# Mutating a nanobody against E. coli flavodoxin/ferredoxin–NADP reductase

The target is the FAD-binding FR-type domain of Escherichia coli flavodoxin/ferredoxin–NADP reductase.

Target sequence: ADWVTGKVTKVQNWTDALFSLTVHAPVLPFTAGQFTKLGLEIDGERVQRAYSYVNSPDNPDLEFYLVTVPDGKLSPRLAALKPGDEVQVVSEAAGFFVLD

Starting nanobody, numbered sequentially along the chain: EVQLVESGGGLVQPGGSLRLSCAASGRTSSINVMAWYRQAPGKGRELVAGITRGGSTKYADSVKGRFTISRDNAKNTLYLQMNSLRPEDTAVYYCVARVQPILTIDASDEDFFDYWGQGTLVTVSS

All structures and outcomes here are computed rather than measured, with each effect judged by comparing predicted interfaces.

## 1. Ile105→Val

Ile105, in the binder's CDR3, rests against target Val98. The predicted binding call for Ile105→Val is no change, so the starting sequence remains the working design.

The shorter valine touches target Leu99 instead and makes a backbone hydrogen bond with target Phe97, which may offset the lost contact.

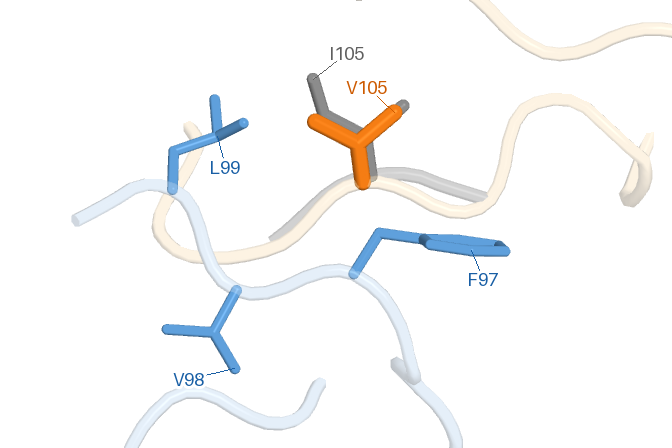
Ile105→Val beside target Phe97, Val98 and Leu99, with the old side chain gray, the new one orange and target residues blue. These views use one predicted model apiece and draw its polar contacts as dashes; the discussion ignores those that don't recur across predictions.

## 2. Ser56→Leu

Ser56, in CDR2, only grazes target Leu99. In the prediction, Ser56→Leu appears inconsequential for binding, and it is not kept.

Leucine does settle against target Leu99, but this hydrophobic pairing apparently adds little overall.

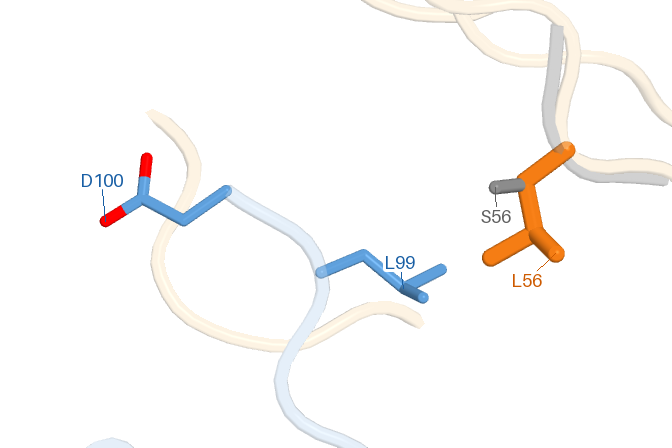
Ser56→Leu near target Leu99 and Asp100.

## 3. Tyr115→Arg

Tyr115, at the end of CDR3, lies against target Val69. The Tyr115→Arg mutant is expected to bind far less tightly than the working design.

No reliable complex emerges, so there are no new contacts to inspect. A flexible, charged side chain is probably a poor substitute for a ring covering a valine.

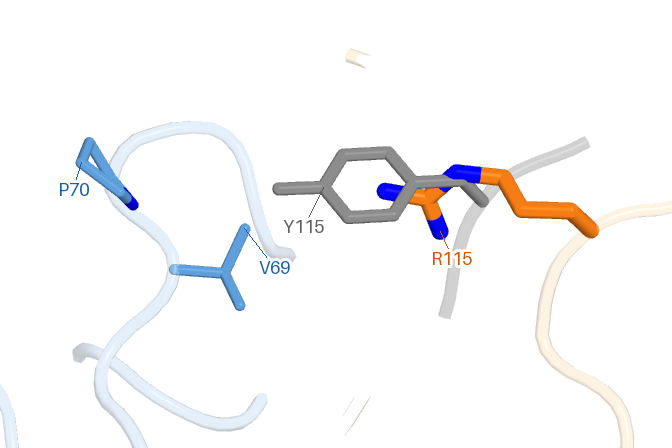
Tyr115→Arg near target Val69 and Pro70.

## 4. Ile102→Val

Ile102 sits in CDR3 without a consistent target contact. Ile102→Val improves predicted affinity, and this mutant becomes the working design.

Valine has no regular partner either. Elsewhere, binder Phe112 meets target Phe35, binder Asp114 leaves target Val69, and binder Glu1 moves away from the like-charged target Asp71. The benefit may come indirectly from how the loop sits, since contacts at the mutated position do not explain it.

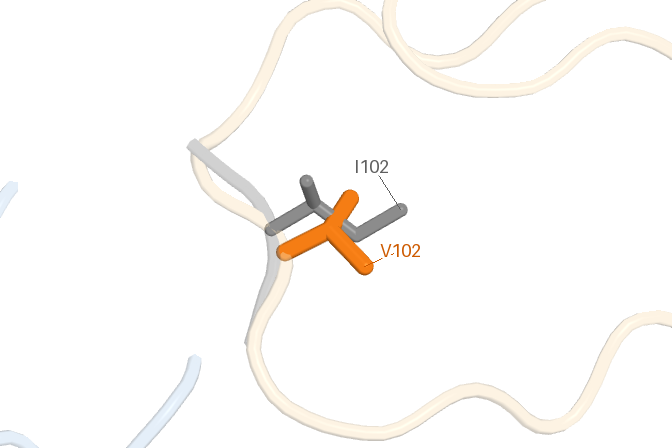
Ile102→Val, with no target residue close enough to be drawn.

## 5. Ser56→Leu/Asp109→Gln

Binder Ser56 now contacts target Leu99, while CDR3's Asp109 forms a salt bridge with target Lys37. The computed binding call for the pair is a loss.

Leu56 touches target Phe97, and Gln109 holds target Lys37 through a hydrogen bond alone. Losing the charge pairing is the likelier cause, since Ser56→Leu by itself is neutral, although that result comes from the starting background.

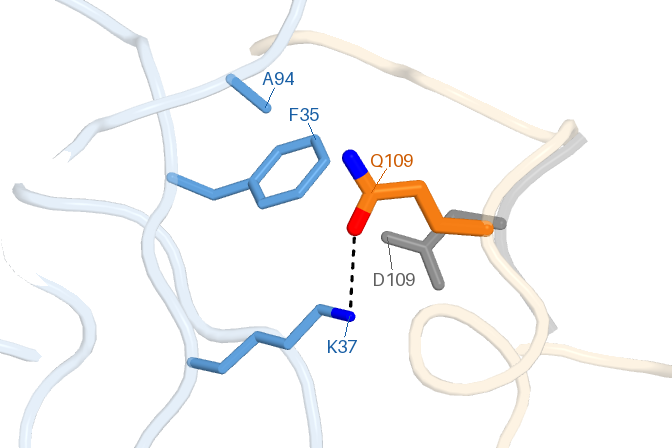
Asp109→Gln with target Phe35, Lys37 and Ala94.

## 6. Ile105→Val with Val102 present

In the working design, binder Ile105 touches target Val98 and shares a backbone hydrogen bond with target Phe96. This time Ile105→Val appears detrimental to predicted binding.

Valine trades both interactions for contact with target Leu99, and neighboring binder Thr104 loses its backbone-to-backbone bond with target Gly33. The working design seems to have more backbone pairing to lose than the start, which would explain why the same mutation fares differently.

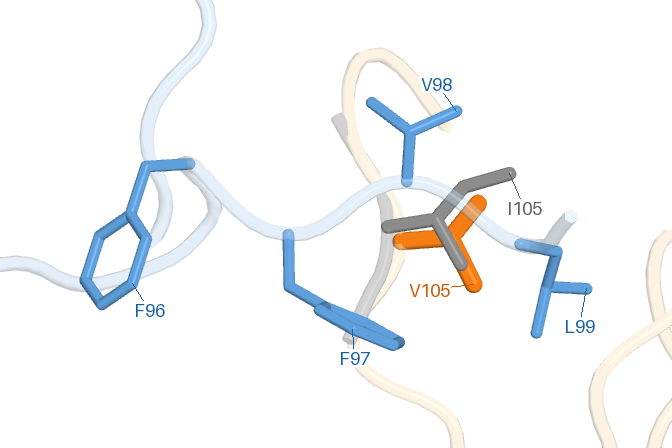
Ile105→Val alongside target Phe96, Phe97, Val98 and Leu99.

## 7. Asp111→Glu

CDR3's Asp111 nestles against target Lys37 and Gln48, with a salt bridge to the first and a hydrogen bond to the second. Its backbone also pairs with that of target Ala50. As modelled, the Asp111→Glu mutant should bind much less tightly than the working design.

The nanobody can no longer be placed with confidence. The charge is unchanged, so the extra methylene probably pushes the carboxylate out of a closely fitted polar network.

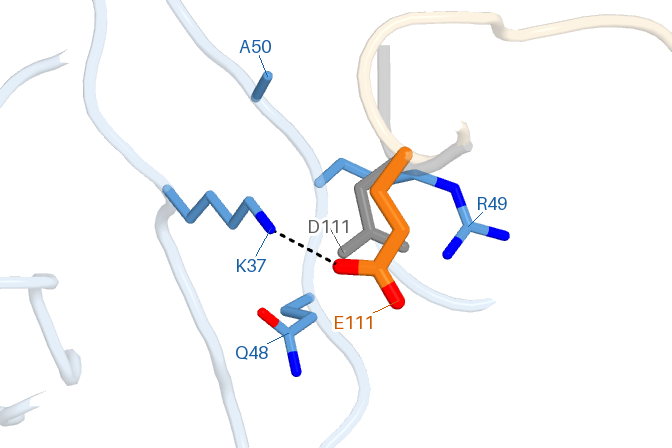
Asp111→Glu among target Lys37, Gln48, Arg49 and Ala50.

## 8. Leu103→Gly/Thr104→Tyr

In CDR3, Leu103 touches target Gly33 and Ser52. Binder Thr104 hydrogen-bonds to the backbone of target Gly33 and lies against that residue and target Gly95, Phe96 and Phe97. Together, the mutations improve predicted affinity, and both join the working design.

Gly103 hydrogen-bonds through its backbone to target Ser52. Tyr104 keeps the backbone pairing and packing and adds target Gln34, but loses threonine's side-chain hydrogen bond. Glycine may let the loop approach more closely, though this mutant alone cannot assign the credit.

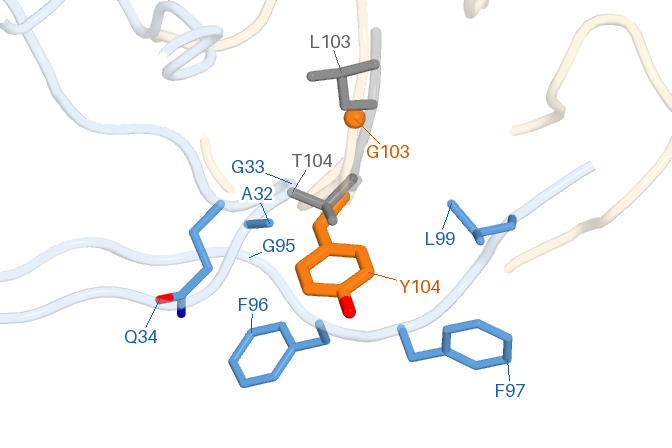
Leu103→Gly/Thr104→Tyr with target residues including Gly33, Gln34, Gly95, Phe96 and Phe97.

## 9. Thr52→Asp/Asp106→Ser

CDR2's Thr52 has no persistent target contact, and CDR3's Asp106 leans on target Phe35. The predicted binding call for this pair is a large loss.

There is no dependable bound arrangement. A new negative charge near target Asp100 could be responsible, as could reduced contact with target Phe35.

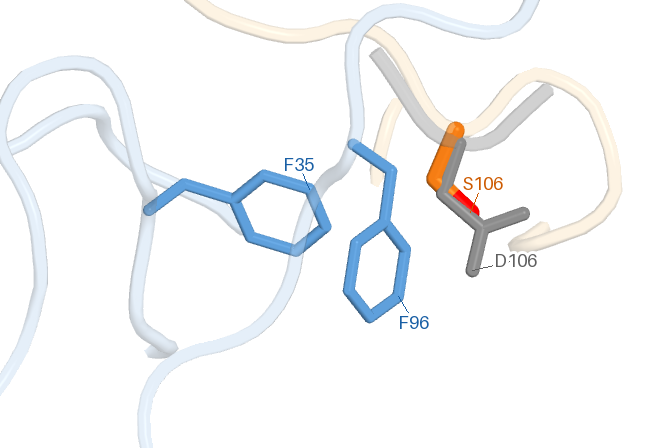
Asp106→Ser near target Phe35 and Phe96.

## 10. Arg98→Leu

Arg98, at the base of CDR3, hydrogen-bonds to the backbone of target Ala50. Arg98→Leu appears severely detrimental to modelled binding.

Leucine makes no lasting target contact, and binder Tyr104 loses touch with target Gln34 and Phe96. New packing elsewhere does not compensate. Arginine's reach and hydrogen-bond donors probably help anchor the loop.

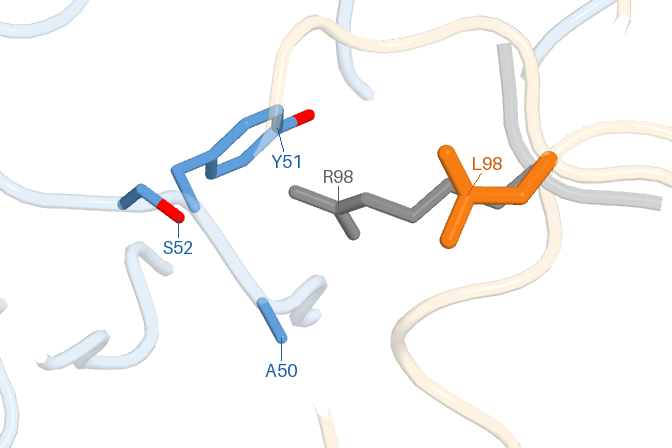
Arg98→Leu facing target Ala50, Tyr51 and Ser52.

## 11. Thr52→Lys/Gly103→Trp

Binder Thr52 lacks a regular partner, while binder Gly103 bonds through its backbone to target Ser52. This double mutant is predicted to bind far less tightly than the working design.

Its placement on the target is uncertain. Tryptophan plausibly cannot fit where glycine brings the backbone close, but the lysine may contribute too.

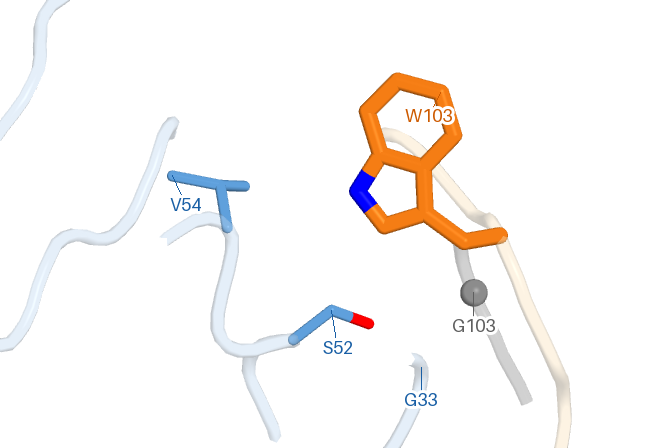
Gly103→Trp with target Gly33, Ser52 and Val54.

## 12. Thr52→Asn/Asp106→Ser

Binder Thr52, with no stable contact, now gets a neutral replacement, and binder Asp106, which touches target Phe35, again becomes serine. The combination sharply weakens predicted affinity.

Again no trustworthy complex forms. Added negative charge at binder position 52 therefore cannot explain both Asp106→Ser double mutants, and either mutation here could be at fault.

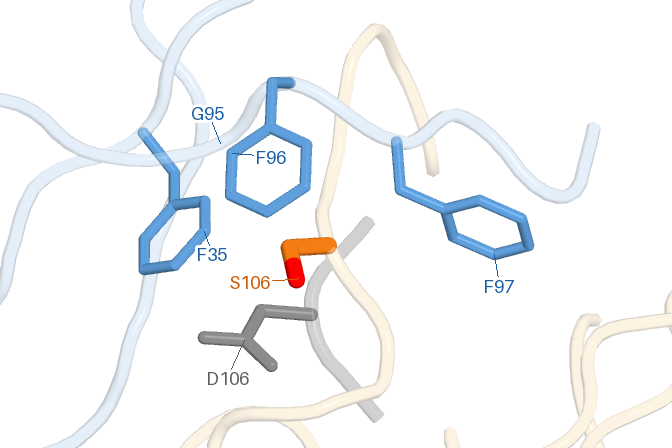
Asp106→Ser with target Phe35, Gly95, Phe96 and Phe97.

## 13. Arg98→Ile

WHAT THE EXERCISE ASKS → Extract each line from the listing that holds the word "flavodoxin".

ANSWER FOR THIS EXERCISE →
# Mutating a nanobody against E. coli flavodoxin/ferredoxin–NADP reductase
The target is the FAD-binding FR-type domain of Escherichia coli flavodoxin/ferredoxin–NADP reductase.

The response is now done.